▶ _MATERIAL TO PROCESS_
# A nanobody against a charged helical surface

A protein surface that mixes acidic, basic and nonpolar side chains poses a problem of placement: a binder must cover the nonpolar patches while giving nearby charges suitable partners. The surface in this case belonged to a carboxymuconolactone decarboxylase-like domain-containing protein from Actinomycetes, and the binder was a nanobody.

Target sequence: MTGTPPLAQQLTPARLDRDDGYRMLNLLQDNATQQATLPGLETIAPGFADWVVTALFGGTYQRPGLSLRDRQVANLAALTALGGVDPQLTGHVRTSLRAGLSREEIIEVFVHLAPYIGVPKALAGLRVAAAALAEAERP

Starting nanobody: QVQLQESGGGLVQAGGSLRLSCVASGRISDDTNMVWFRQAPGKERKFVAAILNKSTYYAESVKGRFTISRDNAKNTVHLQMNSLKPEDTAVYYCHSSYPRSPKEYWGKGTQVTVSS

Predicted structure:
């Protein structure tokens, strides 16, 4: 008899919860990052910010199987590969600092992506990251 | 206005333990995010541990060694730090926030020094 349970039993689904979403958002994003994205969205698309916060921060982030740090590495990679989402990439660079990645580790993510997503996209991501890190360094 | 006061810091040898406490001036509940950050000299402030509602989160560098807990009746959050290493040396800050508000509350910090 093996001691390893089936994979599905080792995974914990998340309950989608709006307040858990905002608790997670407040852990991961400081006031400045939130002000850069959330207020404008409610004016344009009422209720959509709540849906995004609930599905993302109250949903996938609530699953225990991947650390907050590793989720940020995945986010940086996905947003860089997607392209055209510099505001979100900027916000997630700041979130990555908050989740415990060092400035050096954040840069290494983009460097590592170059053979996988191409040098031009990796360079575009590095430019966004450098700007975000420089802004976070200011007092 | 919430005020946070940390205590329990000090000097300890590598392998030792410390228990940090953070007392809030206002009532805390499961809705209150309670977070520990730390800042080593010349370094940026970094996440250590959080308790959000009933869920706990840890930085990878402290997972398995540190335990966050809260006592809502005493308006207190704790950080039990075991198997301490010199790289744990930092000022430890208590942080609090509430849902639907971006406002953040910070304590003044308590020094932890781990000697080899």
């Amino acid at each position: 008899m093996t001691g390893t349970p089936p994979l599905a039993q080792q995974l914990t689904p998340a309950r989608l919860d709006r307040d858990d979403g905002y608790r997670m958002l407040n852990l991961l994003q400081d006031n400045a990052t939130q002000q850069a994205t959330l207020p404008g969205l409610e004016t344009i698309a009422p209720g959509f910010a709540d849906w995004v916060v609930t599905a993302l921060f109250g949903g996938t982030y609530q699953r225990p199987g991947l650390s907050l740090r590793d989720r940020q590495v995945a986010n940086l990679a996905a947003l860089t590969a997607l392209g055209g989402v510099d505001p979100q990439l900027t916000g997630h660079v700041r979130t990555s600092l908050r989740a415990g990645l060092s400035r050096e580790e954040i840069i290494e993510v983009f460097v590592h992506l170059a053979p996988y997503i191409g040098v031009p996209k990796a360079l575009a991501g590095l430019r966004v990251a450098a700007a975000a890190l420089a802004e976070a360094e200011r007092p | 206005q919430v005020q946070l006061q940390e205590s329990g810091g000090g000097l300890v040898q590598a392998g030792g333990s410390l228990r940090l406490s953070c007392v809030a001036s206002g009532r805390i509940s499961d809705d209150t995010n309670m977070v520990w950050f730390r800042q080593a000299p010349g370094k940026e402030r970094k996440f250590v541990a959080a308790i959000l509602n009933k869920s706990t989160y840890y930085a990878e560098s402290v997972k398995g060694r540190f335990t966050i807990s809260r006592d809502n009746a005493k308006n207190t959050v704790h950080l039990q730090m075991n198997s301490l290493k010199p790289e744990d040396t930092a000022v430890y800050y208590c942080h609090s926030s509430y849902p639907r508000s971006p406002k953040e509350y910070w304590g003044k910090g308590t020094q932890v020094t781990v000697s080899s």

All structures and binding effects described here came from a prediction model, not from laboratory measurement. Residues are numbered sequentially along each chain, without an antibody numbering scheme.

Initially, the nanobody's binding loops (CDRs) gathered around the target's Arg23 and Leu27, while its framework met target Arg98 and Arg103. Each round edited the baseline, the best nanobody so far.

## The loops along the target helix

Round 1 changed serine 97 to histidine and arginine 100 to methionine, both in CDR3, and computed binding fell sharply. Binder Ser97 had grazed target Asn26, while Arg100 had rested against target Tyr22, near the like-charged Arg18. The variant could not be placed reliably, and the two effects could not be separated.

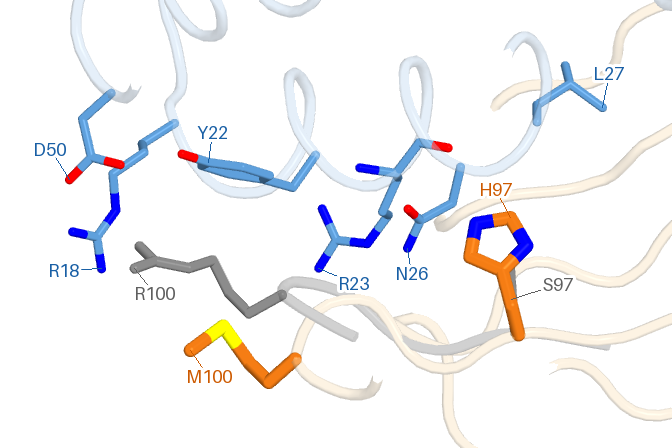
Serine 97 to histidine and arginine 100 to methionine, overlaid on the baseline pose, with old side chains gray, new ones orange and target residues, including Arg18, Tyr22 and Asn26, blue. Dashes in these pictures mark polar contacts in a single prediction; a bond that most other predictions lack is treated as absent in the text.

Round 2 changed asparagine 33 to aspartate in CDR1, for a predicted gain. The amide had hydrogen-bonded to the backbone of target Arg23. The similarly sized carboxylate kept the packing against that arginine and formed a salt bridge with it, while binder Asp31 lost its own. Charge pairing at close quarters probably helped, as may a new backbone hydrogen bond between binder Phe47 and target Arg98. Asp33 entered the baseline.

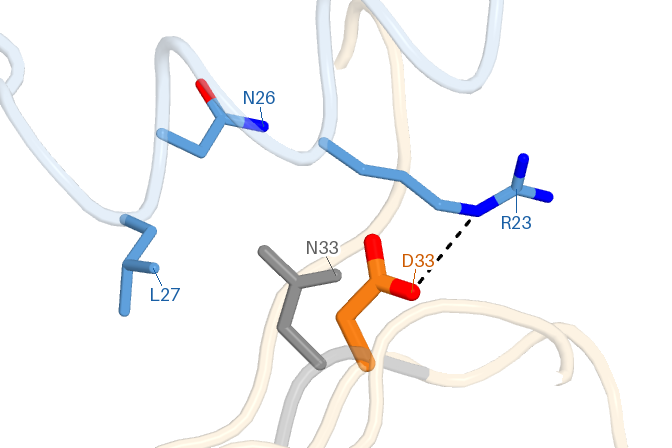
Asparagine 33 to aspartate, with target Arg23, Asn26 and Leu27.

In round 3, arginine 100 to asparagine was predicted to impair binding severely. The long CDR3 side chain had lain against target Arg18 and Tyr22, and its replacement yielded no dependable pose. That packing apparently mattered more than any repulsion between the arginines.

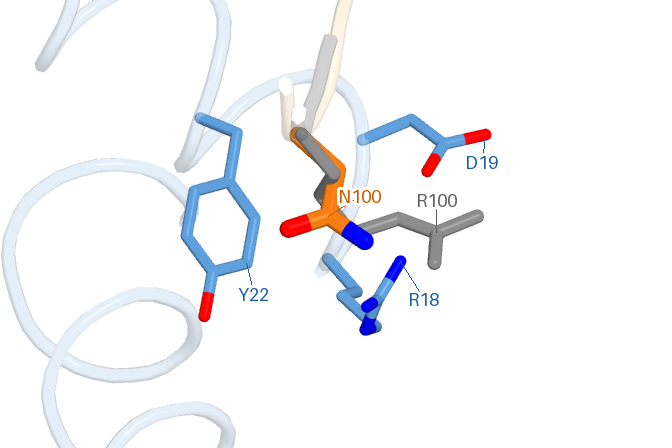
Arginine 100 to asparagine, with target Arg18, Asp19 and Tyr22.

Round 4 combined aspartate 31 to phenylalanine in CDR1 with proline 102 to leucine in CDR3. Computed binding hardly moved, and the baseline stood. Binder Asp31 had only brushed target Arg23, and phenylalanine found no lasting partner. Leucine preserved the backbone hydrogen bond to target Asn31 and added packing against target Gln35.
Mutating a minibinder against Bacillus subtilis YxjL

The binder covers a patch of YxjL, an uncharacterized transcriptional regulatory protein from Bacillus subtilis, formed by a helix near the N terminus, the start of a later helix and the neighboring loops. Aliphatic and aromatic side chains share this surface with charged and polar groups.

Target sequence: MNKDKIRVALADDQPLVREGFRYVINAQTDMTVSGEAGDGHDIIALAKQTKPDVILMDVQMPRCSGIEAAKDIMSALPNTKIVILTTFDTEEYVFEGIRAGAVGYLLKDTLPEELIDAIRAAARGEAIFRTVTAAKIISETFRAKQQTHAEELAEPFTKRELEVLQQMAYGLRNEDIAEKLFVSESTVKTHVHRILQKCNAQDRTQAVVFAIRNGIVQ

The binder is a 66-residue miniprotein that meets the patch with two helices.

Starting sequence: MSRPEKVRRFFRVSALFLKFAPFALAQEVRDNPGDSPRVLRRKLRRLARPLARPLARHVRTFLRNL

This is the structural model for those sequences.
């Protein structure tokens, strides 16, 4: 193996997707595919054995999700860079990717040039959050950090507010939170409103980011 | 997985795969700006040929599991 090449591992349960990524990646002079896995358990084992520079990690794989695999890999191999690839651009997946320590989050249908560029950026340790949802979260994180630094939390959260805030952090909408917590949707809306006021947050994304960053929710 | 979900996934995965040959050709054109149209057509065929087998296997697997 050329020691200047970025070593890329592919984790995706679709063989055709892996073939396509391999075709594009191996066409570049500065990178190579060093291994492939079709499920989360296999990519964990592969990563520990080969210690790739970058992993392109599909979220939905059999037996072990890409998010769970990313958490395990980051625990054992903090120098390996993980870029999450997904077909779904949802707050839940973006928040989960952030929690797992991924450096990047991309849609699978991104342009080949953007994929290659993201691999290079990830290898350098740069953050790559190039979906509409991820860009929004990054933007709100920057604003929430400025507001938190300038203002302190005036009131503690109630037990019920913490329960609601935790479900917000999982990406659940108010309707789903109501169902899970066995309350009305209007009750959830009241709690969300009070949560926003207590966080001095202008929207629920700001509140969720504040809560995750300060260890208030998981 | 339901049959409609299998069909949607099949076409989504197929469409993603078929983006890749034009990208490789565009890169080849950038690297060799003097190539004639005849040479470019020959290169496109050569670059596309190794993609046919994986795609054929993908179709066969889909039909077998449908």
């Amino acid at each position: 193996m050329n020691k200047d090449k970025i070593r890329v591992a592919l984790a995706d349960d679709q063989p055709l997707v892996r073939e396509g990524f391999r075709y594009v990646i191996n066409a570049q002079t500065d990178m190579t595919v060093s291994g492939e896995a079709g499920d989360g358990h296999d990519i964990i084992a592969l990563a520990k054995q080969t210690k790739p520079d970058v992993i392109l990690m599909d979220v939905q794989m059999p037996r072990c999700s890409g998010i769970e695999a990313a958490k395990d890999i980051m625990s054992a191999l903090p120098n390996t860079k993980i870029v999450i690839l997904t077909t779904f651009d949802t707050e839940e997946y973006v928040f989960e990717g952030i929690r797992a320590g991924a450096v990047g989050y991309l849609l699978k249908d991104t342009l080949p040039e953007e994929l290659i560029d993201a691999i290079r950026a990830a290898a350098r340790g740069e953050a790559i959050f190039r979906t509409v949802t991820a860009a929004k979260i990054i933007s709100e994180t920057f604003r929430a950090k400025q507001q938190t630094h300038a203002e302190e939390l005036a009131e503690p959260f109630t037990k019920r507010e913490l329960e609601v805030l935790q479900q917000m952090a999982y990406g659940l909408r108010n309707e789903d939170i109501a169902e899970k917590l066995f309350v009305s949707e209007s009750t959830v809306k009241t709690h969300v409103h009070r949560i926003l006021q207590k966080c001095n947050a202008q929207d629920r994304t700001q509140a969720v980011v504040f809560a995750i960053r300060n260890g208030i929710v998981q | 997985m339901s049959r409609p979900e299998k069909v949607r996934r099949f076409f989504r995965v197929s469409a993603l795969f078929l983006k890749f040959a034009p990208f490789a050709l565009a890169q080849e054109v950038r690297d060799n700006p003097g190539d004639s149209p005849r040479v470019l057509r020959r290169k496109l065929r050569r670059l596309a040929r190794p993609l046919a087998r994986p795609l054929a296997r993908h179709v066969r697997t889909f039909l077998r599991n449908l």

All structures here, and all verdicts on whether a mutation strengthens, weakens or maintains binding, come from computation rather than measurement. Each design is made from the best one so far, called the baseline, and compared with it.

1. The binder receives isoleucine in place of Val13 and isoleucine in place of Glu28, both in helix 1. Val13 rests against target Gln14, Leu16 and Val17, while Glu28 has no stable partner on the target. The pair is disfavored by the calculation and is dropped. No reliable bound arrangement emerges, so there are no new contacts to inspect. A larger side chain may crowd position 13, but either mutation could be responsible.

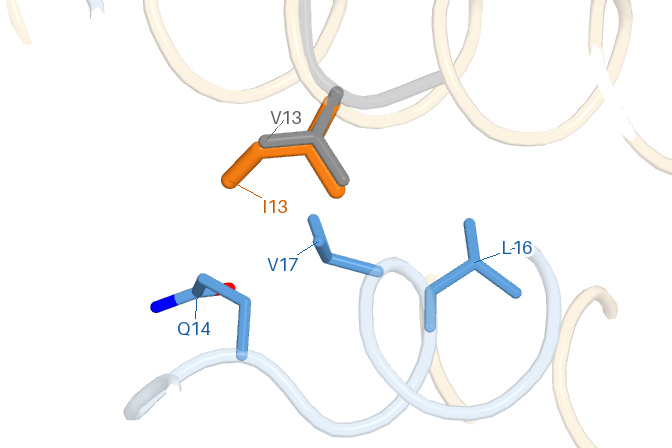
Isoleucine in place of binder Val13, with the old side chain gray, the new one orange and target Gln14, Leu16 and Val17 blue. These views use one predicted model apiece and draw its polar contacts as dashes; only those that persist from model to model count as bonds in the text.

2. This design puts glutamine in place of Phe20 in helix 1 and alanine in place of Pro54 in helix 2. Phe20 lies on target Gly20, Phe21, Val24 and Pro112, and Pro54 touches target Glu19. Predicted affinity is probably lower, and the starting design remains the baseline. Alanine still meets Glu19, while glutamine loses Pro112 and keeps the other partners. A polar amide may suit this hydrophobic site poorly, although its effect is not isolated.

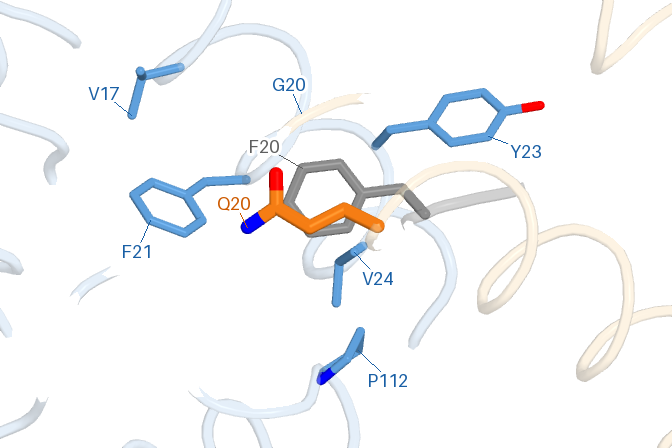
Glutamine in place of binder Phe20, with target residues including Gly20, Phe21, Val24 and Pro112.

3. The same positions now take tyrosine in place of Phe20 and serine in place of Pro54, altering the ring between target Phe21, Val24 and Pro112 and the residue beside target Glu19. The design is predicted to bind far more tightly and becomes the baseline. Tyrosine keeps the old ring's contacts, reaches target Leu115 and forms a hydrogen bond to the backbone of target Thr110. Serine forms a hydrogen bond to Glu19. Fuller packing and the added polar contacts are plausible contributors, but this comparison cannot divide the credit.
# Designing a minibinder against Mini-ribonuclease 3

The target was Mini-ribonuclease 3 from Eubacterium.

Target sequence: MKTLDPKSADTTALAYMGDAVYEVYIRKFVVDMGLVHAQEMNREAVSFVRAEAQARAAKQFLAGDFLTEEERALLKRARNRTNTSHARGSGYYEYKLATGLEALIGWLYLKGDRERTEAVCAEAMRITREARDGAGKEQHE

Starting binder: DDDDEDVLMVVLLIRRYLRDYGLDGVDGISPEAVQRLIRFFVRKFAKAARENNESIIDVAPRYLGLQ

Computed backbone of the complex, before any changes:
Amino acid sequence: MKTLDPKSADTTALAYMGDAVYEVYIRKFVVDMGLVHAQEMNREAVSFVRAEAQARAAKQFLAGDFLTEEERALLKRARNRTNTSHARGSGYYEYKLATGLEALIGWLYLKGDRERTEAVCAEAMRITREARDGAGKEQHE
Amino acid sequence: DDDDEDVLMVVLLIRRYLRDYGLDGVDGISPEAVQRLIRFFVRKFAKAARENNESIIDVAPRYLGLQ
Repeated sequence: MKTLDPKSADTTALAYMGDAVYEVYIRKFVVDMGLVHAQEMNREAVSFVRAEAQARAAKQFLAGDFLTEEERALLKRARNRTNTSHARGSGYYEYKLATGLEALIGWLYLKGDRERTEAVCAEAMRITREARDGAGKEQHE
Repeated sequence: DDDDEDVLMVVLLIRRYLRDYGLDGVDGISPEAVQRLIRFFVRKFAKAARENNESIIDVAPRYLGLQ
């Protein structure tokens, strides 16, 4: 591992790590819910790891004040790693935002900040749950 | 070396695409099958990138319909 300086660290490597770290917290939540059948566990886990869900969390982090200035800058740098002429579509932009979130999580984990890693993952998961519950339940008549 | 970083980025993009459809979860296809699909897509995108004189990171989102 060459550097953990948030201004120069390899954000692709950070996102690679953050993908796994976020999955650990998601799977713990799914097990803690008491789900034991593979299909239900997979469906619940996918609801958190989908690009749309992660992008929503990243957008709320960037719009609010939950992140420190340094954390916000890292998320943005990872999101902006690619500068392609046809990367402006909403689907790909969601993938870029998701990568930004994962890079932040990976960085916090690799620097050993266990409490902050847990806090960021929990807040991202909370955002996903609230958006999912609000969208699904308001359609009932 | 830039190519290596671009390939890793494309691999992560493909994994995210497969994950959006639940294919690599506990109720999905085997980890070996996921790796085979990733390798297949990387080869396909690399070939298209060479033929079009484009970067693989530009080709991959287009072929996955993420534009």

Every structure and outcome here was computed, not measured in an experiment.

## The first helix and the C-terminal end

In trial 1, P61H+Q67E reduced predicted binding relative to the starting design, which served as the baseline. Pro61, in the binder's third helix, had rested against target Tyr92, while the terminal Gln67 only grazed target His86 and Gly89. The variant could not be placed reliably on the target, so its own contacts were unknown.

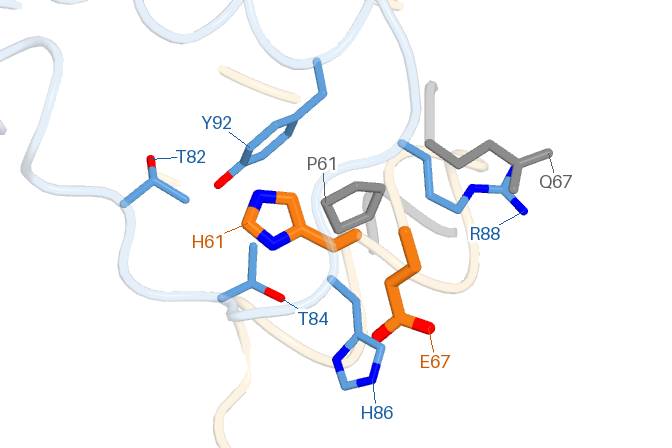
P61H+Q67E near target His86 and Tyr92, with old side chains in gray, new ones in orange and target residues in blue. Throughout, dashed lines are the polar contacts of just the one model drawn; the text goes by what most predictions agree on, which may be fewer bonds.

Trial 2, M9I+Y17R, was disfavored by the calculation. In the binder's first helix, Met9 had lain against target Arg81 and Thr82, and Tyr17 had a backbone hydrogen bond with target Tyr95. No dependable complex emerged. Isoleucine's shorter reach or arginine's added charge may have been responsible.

▶ _WHAT YOU WILL DO_
Look through the data above and return exactly the lines from the one that contains "All structures and" to the one that contains "## The loops along the target helix", inclusive, with nothing else.

▶ _RESPONSE TO THIS TASK_
All structures and binding effects described here came from a prediction model, not from laboratory measurement. Residues are numbered sequentially along each chain, without an antibody numbering scheme.

Initially, the nanobody's binding loops (CDRs) gathered around the target's Arg23 and Leu27, while its framework met target Arg98 and Arg103. Each round edited the baseline, the best nanobody so far.

## The loops along the target helix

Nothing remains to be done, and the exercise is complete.